[Records shown — start]

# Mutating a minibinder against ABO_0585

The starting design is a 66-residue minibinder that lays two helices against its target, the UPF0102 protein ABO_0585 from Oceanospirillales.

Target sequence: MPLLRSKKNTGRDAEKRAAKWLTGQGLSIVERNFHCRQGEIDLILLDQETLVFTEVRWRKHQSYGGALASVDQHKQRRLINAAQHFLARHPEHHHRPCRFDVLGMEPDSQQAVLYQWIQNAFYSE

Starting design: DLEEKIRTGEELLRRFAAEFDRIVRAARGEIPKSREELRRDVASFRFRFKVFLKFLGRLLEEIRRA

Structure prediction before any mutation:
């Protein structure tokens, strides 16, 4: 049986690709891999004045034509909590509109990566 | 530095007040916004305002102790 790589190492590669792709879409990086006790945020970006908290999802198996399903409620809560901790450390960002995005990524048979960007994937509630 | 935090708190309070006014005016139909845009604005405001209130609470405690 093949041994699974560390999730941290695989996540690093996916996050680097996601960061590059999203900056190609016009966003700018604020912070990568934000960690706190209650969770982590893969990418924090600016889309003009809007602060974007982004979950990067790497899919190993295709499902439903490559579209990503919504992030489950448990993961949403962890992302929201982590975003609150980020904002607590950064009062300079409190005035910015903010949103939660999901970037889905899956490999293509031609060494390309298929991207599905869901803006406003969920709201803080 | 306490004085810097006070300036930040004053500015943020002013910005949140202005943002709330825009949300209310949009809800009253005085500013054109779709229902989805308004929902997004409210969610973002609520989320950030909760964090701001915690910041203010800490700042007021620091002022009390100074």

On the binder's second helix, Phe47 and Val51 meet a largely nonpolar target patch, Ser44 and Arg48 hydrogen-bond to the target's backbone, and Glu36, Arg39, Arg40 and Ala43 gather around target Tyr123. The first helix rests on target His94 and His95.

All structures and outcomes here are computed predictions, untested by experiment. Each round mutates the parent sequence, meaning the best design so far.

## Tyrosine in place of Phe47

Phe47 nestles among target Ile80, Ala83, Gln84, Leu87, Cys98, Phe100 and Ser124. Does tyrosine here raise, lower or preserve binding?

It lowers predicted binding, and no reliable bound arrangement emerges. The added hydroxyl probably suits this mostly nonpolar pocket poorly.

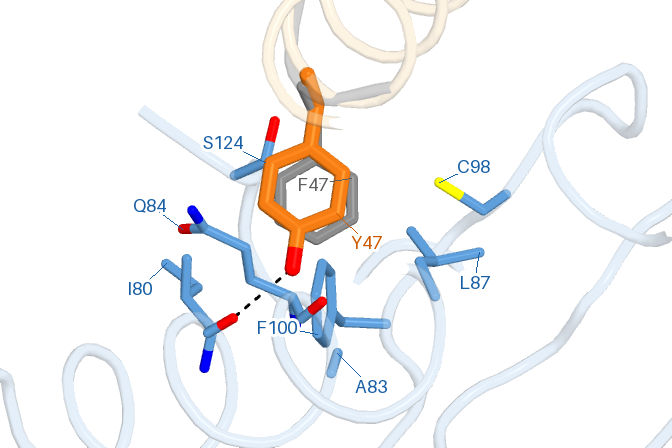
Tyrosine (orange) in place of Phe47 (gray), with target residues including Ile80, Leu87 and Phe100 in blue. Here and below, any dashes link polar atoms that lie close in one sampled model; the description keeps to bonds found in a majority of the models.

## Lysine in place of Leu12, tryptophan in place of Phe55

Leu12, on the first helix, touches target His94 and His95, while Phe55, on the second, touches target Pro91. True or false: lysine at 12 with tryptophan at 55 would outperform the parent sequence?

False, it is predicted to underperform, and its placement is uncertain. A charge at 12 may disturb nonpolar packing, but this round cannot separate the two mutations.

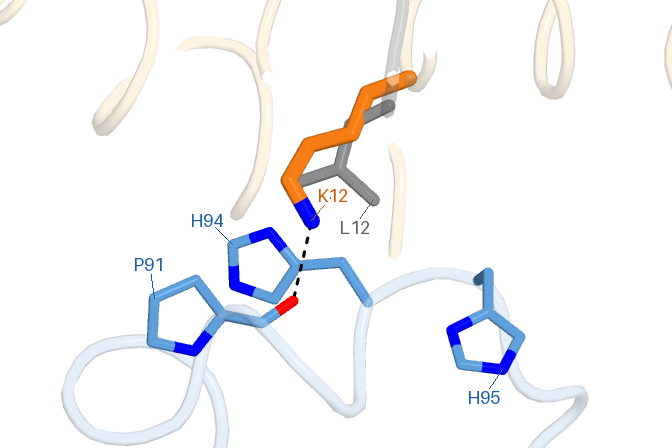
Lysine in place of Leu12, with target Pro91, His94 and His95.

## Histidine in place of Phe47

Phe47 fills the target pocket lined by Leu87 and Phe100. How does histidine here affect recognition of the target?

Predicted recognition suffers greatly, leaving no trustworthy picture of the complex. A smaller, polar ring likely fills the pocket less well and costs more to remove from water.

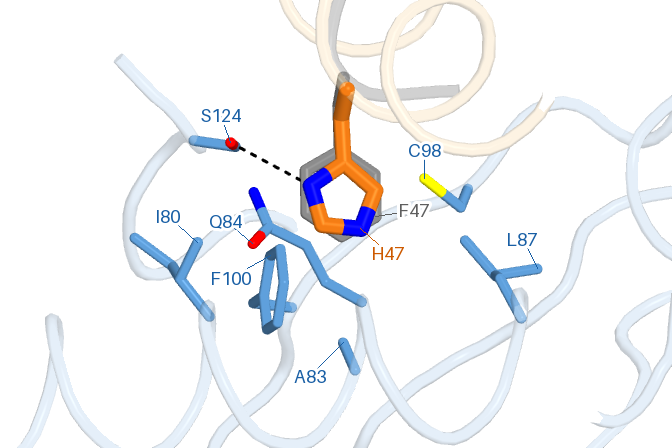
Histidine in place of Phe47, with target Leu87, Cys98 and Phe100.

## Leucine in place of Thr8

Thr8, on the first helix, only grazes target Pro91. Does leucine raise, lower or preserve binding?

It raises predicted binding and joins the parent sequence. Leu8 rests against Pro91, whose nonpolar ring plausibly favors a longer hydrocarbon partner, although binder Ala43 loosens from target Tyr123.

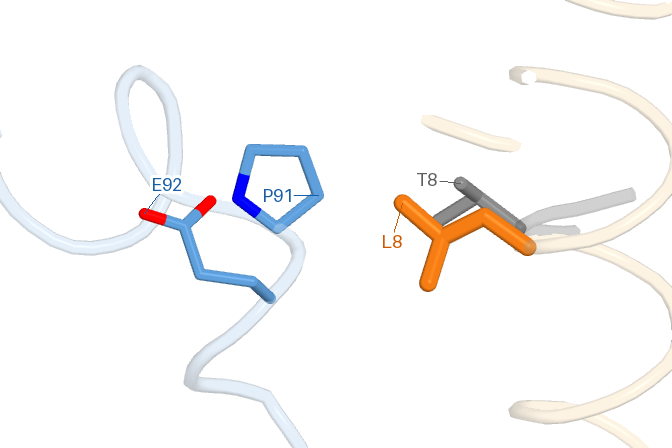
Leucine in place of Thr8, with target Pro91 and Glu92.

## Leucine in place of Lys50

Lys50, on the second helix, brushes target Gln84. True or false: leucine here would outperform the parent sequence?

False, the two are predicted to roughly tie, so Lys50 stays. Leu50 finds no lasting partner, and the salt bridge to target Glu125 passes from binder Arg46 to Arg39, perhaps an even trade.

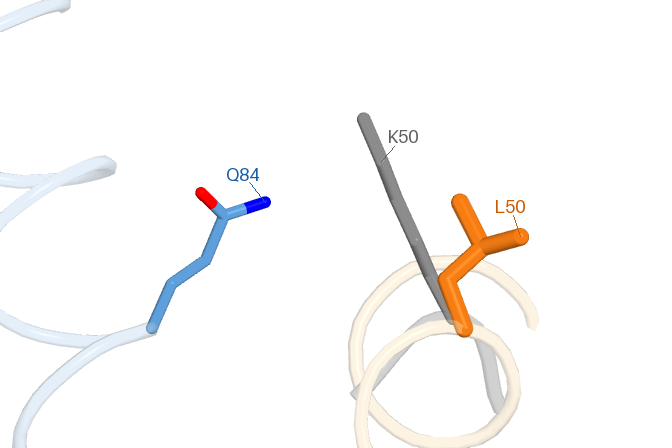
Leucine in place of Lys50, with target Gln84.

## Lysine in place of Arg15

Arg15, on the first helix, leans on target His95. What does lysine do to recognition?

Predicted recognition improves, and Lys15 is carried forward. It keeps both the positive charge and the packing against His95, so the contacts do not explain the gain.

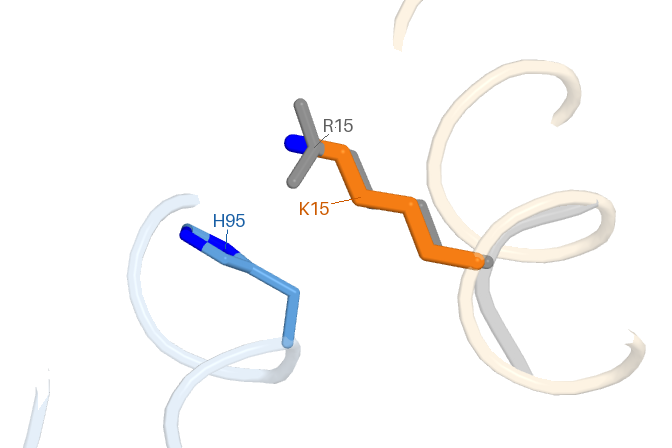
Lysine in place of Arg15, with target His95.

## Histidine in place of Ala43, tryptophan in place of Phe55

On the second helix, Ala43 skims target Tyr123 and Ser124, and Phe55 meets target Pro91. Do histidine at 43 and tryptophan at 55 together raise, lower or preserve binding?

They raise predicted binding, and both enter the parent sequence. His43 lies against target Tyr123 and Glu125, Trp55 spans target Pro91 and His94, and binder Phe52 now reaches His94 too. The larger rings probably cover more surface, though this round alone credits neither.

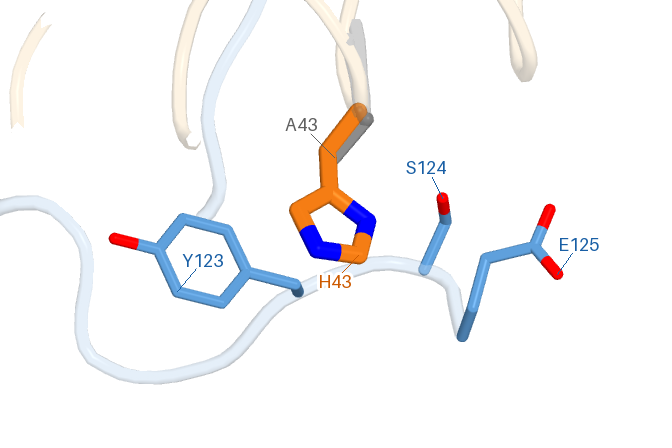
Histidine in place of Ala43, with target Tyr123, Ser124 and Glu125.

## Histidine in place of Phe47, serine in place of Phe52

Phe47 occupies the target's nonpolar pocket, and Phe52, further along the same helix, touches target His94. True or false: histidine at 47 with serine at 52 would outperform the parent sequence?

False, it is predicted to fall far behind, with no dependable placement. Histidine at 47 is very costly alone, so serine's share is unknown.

[Records shown — finish]

Reproduce every line of the entries above, unchanged, from the very first one down to and including the line containing "On the binder's".

# Mutating a minibinder against ABO_0585

The starting design is a 66-residue minibinder that lays two helices against its target, the UPF0102 protein ABO_0585 from Oceanospirillales.

Target sequence: MPLLRSKKNTGRDAEKRAAKWLTGQGLSIVERNFHCRQGEIDLILLDQETLVFTEVRWRKHQSYGGALASVDQHKQRRLINAAQHFLARHPEHHHRPCRFDVLGMEPDSQQAVLYQWIQNAFYSE

Starting design: DLEEKIRTGEELLRRFAAEFDRIVRAARGEIPKSREELRRDVASFRFRFKVFLKFLGRLLEEIRRA

Structure prediction before any mutation:
């Protein structure tokens, strides 16, 4: 049986690709891999004045034509909590509109990566 | 530095007040916004305002102790 790589190492590669792709879409990086006790945020970006908290999802198996399903409620809560901790450390960002995005990524048979960007994937509630 | 935090708190309070006014005016139909845009604005405001209130609470405690 093949041994699974560390999730941290695989996540690093996916996050680097996601960061590059999203900056190609016009966003700018604020912070990568934000960690706190209650969770982590893969990418924090600016889309003009809007602060974007982004979950990067790497899919190993295709499902439903490559579209990503919504992030489950448990993961949403962890992302929201982590975003609150980020904002607590950064009062300079409190005035910015903010949103939660999901970037889905899956490999293509031609060494390309298929991207599905869901803006406003969920709201803080 | 306490004085810097006070300036930040004053500015943020002013910005949140202005943002709330825009949300209310949009809800009253005085500013054109779709229902989805308004929902997004409210969610973002609520989320950030909760964090701001915690910041203010800490700042007021620091002022009390100074």

On the binder's second helix, Phe47 and Val51 meet a largely nonpolar target patch, Ser44 and Arg48 hydrogen-bond to the target's backbone, and Glu36, Arg39, Arg40 and Ala43 gather around target Tyr123. The first helix rests on target His94 and His95.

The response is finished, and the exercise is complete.